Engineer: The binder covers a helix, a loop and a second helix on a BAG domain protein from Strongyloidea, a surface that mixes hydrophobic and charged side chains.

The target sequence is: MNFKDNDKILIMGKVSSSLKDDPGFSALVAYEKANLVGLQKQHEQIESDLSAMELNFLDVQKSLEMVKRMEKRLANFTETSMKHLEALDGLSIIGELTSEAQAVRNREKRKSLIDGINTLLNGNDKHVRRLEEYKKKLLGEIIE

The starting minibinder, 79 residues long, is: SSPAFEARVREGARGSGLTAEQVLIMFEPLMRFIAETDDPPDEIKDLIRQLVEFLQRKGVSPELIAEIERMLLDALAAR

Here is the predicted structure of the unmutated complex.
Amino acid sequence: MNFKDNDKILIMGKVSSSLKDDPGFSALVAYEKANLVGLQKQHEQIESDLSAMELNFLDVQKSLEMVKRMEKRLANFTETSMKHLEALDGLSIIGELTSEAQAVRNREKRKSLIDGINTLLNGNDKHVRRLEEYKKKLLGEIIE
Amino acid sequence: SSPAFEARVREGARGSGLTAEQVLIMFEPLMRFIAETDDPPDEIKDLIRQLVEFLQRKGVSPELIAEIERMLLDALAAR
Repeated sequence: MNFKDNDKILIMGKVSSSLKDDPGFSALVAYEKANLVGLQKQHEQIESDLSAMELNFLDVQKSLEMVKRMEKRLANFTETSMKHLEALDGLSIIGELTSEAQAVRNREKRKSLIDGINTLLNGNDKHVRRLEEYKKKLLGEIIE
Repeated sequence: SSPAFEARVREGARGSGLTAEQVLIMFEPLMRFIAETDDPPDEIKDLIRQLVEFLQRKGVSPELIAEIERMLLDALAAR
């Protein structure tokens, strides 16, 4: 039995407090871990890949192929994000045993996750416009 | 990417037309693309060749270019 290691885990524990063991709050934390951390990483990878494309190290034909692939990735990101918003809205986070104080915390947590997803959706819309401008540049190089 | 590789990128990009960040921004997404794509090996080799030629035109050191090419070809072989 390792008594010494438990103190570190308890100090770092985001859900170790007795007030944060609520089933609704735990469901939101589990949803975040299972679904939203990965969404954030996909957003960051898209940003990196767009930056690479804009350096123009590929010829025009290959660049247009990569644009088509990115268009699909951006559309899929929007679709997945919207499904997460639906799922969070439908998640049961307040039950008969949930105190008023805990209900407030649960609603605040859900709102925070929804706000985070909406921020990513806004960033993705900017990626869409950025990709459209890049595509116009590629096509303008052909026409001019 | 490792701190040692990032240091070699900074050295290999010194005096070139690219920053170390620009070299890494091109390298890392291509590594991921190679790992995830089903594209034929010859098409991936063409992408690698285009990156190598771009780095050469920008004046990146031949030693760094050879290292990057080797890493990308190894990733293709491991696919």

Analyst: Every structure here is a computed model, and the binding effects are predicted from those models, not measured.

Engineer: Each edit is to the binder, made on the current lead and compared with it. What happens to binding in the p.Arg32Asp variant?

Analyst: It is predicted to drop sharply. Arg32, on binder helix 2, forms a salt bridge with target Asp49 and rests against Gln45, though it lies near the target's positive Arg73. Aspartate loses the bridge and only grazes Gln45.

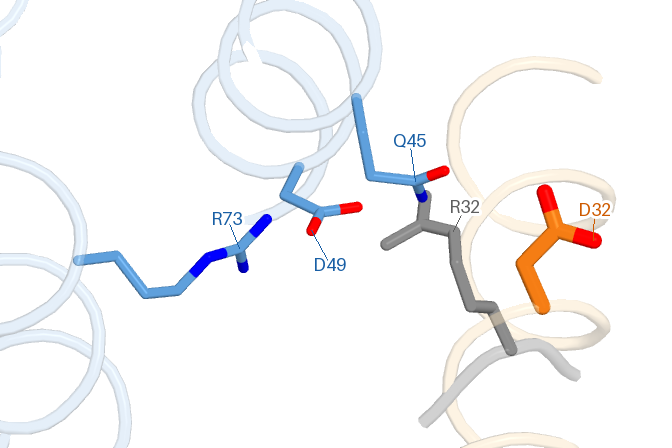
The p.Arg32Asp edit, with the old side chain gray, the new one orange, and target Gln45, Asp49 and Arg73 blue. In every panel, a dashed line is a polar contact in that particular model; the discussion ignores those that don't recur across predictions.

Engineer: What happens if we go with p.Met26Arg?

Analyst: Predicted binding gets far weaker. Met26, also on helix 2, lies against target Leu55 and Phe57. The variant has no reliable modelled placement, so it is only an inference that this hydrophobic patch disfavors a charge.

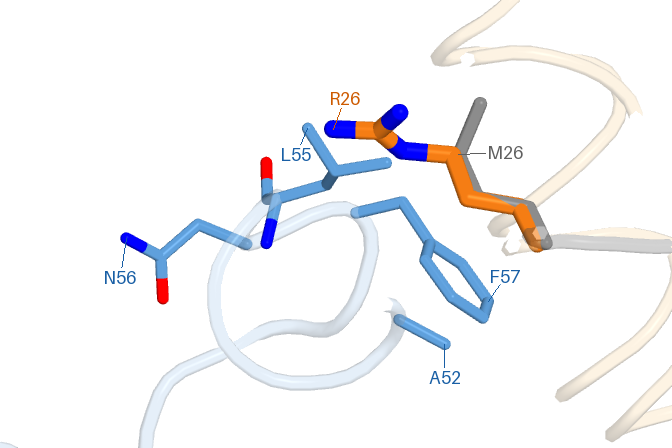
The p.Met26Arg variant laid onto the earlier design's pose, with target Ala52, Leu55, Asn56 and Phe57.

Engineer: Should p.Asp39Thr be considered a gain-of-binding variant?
--*--
▶ **Action item**: Set out every record exactly, images excluded.

▶ **Worked solution**:
Engineer: The binder covers a helix, a loop and a second helix on a BAG domain protein from Strongyloidea, a surface that mixes hydrophobic and charged side chains.

The target sequence is: MNFKDNDKILIMGKVSSSLKDDPGFSALVAYEKANLVGLQKQHEQIESDLSAMELNFLDVQKSLEMVKRMEKRLANFTETSMKHLEALDGLSIIGELTSEAQAVRNREKRKSLIDGINTLLNGNDKHVRRLEEYKKKLLGEIIE

The starting minibinder, 79 residues long, is: SSPAFEARVREGARGSGLTAEQVLIMFEPLMRFIAETDDPPDEIKDLIRQLVEFLQRKGVSPELIAEIERMLLDALAAR

Here is the predicted structure of the unmutated complex.
Amino acid sequence: MNFKDNDKILIMGKVSSSLKDDPGFSALVAYEKANLVGLQKQHEQIESDLSAMELNFLDVQKSLEMVKRMEKRLANFTETSMKHLEALDGLSIIGELTSEAQAVRNREKRKSLIDGINTLLNGNDKHVRRLEEYKKKLLGEIIE
Amino acid sequence: SSPAFEARVREGARGSGLTAEQVLIMFEPLMRFIAETDDPPDEIKDLIRQLVEFLQRKGVSPELIAEIERMLLDALAAR
Repeated sequence: MNFKDNDKILIMGKVSSSLKDDPGFSALVAYEKANLVGLQKQHEQIESDLSAMELNFLDVQKSLEMVKRMEKRLANFTETSMKHLEALDGLSIIGELTSEAQAVRNREKRKSLIDGINTLLNGNDKHVRRLEEYKKKLLGEIIE
Repeated sequence: SSPAFEARVREGARGSGLTAEQVLIMFEPLMRFIAETDDPPDEIKDLIRQLVEFLQRKGVSPELIAEIERMLLDALAAR
């Protein structure tokens, strides 16, 4: 039995407090871990890949192929994000045993996750416009 | 990417037309693309060749270019 290691885990524990063991709050934390951390990483990878494309190290034909692939990735990101918003809205986070104080915390947590997803959706819309401008540049190089 | 590789990128990009960040921004997404794509090996080799030629035109050191090419070809072989 390792008594010494438990103190570190308890100090770092985001859900170790007795007030944060609520089933609704735990469901939101589990949803975040299972679904939203990965969404954030996909957003960051898209940003990196767009930056690479804009350096123009590929010829025009290959660049247009990569644009088509990115268009699909951006559309899929929007679709997945919207499904997460639906799922969070439908998640049961307040039950008969949930105190008023805990209900407030649960609603605040859900709102925070929804706000985070909406921020990513806004960033993705900017990626869409950025990709459209890049595509116009590629096509303008052909026409001019 | 490792701190040692990032240091070699900074050295290999010194005096070139690219920053170390620009070299890494091109390298890392291509590594991921190679790992995830089903594209034929010859098409991936063409992408690698285009990156190598771009780095050469920008004046990146031949030693760094050879290292990057080797890493990308190894990733293709491991696919």

Analyst: Every structure here is a computed model, and the binding effects are predicted from those models, not measured.

Engineer: Each edit is to the binder, made on the current lead and compared with it. What happens to binding in the p.Arg32Asp variant?

Analyst: It is predicted to drop sharply. Arg32, on binder helix 2, forms a salt bridge with target Asp49 and rests against Gln45, though it lies near the target's positive Arg73. Aspartate loses the bridge and only grazes Gln45.

The p.Arg32Asp edit, with the old side chain gray, the new one orange, and target Gln45, Asp49 and Arg73 blue. In every panel, a dashed line is a polar contact in that particular model; the discussion ignores those that don't recur across predictions.

Engineer: What happens if we go with p.Met26Arg?

Analyst: Predicted binding gets far weaker. Met26, also on helix 2, lies against target Leu55 and Phe57. The variant has no reliable modelled placement, so it is only an inference that this hydrophobic patch disfavors a charge.

The p.Met26Arg variant laid onto the earlier design's pose, with target Ala52, Leu55, Asn56 and Phe57.

Engineer: Should p.Asp39Thr be considered a gain-of-binding variant?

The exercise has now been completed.